Tradition und Erneuerung
Das Quäkertum bestimmt sich durch das Wechselspiel von Tradition und Erneuerung. Die Erkenntnisse und Erfahrungen der Generationen von Freundinnen und Freunde vor uns sind uns einerseits Verpflichtung und Inspiration. Insbesondere die Verfahren der individuellen und gemeinschaftlichen Entscheidungsfindung und die Arrt wie wir unsere Geschäfte und unser Zusammenleben ordnen, sind über die Jahrhunderte erprobt. Es sind Wurzeln, die uns erlauben, zu experimentieren und zu hinterfragen, ohne den Kontakt zur Geschichte zu verlieren.
Gleichzeitig wissen wir, dass diese Erkenntnisse und Erfahrungen zwar in ihrer Zeit wahrhaftig waren, aber die Geschichte seitdem fortgeschritten ist. Jede Generation von Quäkerinnen und Quäker haben daher den Auftrag, die Erfahrungen der Generationen vor ihnen mit offenen Herzen anzuhören, und dann – der Haltung, nicht den Inhalten verpflichtet – neue Antworten auf die Frage zu finden, was es heißt, Quäker zu sein, was wir sagen können und was wir tun müssen.
Anders gesagt: Jede Generation von Quäkerinnen und Quäkern ist von Neuem herausgefordert, neu zu entdecken und zu erfinden, was bereits gegeben ist. Die ersten Quäkerinnen und Quäker im England des 17. Jarhunderts verstanden sich bereits nicht als Religionsgründer, sondern als Menschen, die zurück zu den Wurzeln des Christentums gehen.

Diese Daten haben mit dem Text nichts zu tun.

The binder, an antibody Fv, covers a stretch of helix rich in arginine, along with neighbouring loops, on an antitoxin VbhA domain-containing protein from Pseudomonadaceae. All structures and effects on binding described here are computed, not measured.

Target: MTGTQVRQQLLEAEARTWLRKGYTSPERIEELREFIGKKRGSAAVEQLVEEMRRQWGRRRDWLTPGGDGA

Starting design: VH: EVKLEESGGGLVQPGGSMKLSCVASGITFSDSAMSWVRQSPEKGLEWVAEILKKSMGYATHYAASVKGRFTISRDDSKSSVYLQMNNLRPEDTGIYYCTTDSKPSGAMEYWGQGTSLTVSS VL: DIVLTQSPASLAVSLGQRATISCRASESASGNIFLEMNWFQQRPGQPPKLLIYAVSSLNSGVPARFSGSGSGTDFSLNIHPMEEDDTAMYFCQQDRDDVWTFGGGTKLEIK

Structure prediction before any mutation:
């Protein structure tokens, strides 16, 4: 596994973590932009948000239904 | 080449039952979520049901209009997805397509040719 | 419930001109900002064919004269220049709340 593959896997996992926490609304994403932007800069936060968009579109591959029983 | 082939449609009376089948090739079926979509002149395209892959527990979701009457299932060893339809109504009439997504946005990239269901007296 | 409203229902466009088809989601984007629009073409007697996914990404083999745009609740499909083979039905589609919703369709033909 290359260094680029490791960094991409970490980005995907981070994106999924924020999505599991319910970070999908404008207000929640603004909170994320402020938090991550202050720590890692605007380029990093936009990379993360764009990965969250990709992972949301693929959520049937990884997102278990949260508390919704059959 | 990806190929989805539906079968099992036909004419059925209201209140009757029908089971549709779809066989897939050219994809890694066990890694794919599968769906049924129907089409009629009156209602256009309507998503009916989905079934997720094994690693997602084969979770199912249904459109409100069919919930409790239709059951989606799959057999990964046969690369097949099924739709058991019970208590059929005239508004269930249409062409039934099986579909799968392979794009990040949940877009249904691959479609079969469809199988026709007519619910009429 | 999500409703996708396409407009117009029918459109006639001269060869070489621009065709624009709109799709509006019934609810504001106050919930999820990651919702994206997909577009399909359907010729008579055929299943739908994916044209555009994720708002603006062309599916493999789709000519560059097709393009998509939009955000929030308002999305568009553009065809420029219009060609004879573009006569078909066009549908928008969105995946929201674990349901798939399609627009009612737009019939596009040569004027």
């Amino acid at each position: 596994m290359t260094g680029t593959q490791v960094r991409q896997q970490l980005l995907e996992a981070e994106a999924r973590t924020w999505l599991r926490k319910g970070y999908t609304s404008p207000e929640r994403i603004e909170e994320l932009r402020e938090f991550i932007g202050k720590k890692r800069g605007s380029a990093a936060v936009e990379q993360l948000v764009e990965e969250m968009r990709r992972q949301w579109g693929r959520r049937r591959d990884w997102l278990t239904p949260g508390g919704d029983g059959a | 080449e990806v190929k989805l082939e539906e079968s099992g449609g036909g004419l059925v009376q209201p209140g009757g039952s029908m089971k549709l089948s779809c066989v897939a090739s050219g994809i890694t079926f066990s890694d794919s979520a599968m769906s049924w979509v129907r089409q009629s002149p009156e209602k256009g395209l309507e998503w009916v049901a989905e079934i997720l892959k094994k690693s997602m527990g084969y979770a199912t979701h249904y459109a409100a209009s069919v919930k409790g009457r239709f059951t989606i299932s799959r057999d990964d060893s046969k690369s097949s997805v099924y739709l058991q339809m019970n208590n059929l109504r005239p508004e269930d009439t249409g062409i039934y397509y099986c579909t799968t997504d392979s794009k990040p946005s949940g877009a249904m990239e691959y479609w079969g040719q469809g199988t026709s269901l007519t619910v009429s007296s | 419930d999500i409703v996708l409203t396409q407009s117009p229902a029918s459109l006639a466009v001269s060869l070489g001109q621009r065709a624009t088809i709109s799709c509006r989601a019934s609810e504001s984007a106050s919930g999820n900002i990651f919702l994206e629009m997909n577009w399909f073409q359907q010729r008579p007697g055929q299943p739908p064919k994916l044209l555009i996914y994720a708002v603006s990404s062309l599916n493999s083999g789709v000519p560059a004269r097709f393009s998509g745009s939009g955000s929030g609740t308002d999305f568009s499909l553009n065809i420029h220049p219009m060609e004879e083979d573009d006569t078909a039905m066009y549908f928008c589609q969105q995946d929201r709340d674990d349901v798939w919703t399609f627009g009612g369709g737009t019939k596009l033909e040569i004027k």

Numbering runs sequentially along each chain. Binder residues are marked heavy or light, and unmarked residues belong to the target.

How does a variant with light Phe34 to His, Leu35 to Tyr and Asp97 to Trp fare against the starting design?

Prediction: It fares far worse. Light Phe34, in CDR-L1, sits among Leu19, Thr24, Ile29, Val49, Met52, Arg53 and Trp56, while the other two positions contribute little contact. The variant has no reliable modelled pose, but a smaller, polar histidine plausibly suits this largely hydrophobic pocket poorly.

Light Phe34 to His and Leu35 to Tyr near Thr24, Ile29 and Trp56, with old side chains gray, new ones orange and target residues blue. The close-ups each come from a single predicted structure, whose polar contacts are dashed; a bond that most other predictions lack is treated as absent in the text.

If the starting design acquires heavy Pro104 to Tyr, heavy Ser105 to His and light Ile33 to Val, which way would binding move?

Der Grund für diese Haltung zu Geschichte und Tradition liegt in den Grundlagen des Quäkertums: Wenn jeder Mensch das Göttliche unmittelbar erfahren kann, dann verhindert diese fortgesetzte Offenbarung ein Verkrusten von Strukturen. Das weitergegebene Verfahrenswissen über Arten der Andacht und Entscheidungsfindung ermöglicht eine beständige Aktualisierung der Inhalte dessen, was wir sagen können. Es sind nur Annäherungen.
Das bedeutet auch, dass wir uns auf dem Wirken der früheren Generationen nicht ausruhen dürfen, sondern zu fortwährender Revolution aufgefordert sind: Es gibt noch genug zu tun.